Instructions for the task => Please copy only the material from the line that has "## Step 4: E2I, R8L, N43T" to the very last line, both ends included, exactly as written and without pictures.

Given records =>
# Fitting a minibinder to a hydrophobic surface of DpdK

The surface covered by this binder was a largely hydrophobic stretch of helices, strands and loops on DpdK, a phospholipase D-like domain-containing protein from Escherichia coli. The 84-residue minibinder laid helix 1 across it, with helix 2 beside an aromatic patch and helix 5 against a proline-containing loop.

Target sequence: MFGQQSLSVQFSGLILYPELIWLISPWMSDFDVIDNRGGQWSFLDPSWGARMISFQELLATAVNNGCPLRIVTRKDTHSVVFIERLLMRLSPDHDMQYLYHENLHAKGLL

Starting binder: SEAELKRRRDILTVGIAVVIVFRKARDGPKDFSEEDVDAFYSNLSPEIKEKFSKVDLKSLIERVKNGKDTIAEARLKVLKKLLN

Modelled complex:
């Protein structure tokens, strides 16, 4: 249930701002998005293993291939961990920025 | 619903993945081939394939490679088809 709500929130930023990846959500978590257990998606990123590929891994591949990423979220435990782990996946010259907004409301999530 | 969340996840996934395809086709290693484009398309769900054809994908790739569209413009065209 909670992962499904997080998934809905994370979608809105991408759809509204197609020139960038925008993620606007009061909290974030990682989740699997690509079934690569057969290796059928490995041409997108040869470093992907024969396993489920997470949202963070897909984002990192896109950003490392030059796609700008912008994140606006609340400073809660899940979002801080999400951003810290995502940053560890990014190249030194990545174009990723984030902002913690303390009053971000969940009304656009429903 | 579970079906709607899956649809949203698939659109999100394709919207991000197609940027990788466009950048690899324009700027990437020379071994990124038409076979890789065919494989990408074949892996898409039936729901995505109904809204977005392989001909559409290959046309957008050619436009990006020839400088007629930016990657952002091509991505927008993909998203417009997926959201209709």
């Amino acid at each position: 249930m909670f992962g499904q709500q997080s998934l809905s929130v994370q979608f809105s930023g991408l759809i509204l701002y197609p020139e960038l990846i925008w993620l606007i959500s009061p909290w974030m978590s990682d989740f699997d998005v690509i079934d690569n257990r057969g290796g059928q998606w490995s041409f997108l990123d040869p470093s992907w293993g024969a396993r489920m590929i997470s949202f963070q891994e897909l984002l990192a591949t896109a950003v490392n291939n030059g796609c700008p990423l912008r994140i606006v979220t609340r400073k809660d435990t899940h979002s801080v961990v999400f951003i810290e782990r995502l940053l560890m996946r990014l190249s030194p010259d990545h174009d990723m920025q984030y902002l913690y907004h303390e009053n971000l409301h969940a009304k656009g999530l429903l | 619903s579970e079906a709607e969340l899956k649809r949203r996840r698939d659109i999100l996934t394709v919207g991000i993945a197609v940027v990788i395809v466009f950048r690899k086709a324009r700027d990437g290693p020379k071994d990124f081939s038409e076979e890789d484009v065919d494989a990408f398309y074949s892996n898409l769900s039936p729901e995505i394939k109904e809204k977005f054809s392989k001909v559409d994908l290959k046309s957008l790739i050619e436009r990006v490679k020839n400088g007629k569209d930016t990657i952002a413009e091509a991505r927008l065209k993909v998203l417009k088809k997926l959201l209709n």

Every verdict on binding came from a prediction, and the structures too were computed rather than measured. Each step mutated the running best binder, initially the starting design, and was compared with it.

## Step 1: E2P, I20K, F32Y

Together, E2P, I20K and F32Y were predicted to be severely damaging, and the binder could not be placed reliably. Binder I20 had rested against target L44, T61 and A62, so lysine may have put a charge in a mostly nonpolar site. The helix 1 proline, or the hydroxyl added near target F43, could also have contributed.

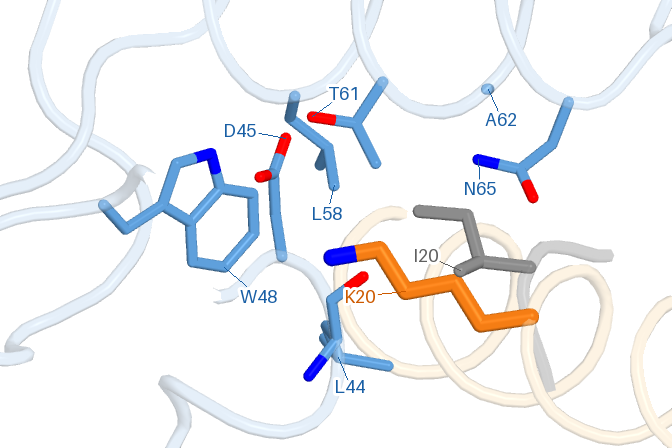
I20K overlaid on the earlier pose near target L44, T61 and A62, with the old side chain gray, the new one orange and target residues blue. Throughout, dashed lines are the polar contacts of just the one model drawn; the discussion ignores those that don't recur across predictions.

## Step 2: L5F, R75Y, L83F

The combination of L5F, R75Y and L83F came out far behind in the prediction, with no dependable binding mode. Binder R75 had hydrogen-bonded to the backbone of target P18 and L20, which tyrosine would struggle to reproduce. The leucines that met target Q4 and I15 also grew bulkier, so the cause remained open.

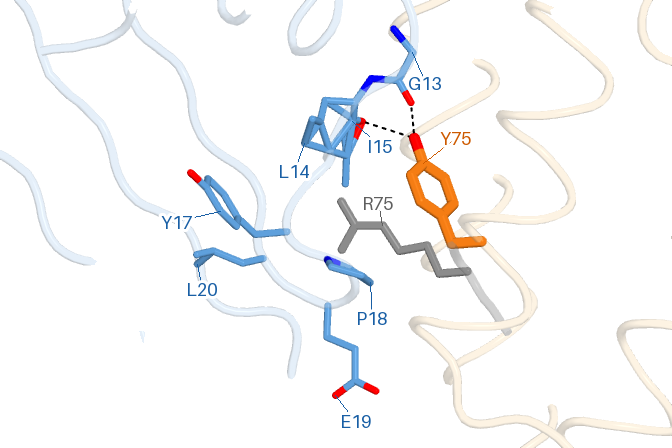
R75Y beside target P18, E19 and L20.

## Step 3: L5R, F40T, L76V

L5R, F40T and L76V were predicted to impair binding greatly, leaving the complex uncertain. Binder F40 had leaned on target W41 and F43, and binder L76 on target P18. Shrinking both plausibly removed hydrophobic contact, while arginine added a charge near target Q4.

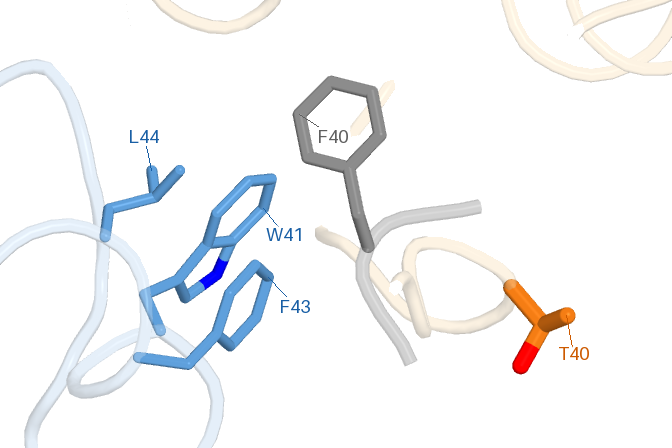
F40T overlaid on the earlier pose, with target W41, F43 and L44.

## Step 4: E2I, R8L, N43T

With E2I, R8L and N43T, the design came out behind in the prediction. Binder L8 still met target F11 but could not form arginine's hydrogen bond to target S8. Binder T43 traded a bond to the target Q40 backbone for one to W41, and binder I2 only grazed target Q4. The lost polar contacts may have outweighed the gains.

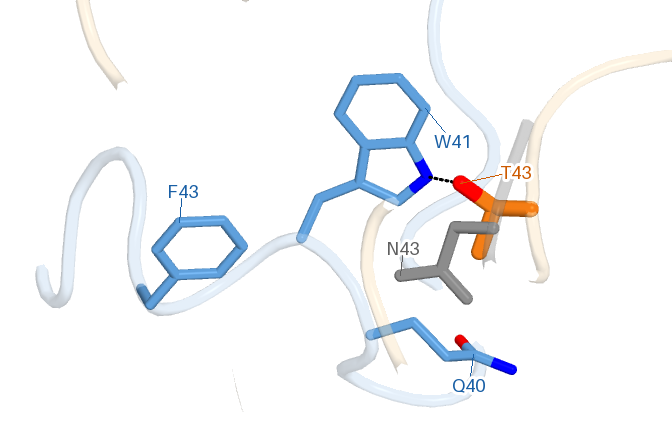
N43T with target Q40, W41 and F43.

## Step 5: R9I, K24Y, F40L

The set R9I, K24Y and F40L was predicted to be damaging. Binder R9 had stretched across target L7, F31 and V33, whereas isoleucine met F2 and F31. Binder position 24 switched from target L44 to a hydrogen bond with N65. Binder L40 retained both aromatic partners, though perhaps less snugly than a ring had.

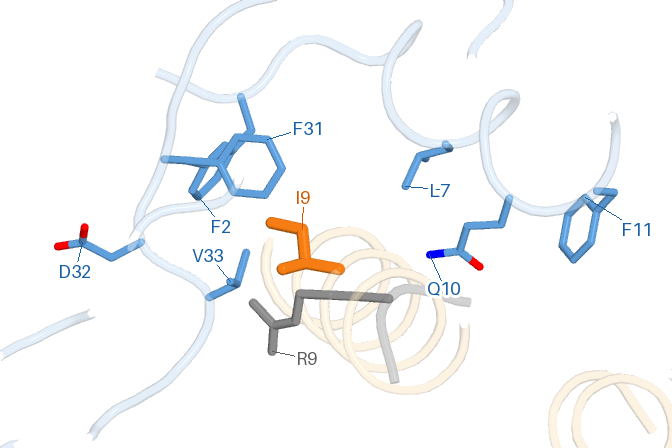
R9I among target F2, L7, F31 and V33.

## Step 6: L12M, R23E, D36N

Exercise solution =>
## Step 4: E2I, R8L, N43T

With E2I, R8L and N43T, the design came out behind in the prediction. Binder L8 still met target F11 but could not form arginine's hydrogen bond to target S8. Binder T43 traded a bond to the target Q40 backbone for one to W41, and binder I2 only grazed target Q4. The lost polar contacts may have outweighed the gains.

N43T with target Q40, W41 and F43.

## Step 5: R9I, K24Y, F40L

The set R9I, K24Y and F40L was predicted to be damaging. Binder R9 had stretched across target L7, F31 and V33, whereas isoleucine met F2 and F31. Binder position 24 switched from target L44 to a hydrogen bond with N65. Binder L40 retained both aromatic partners, though perhaps less snugly than a ring had.

R9I among target F2, L7, F31 and V33.

## Step 6: L12M, R23E, D36N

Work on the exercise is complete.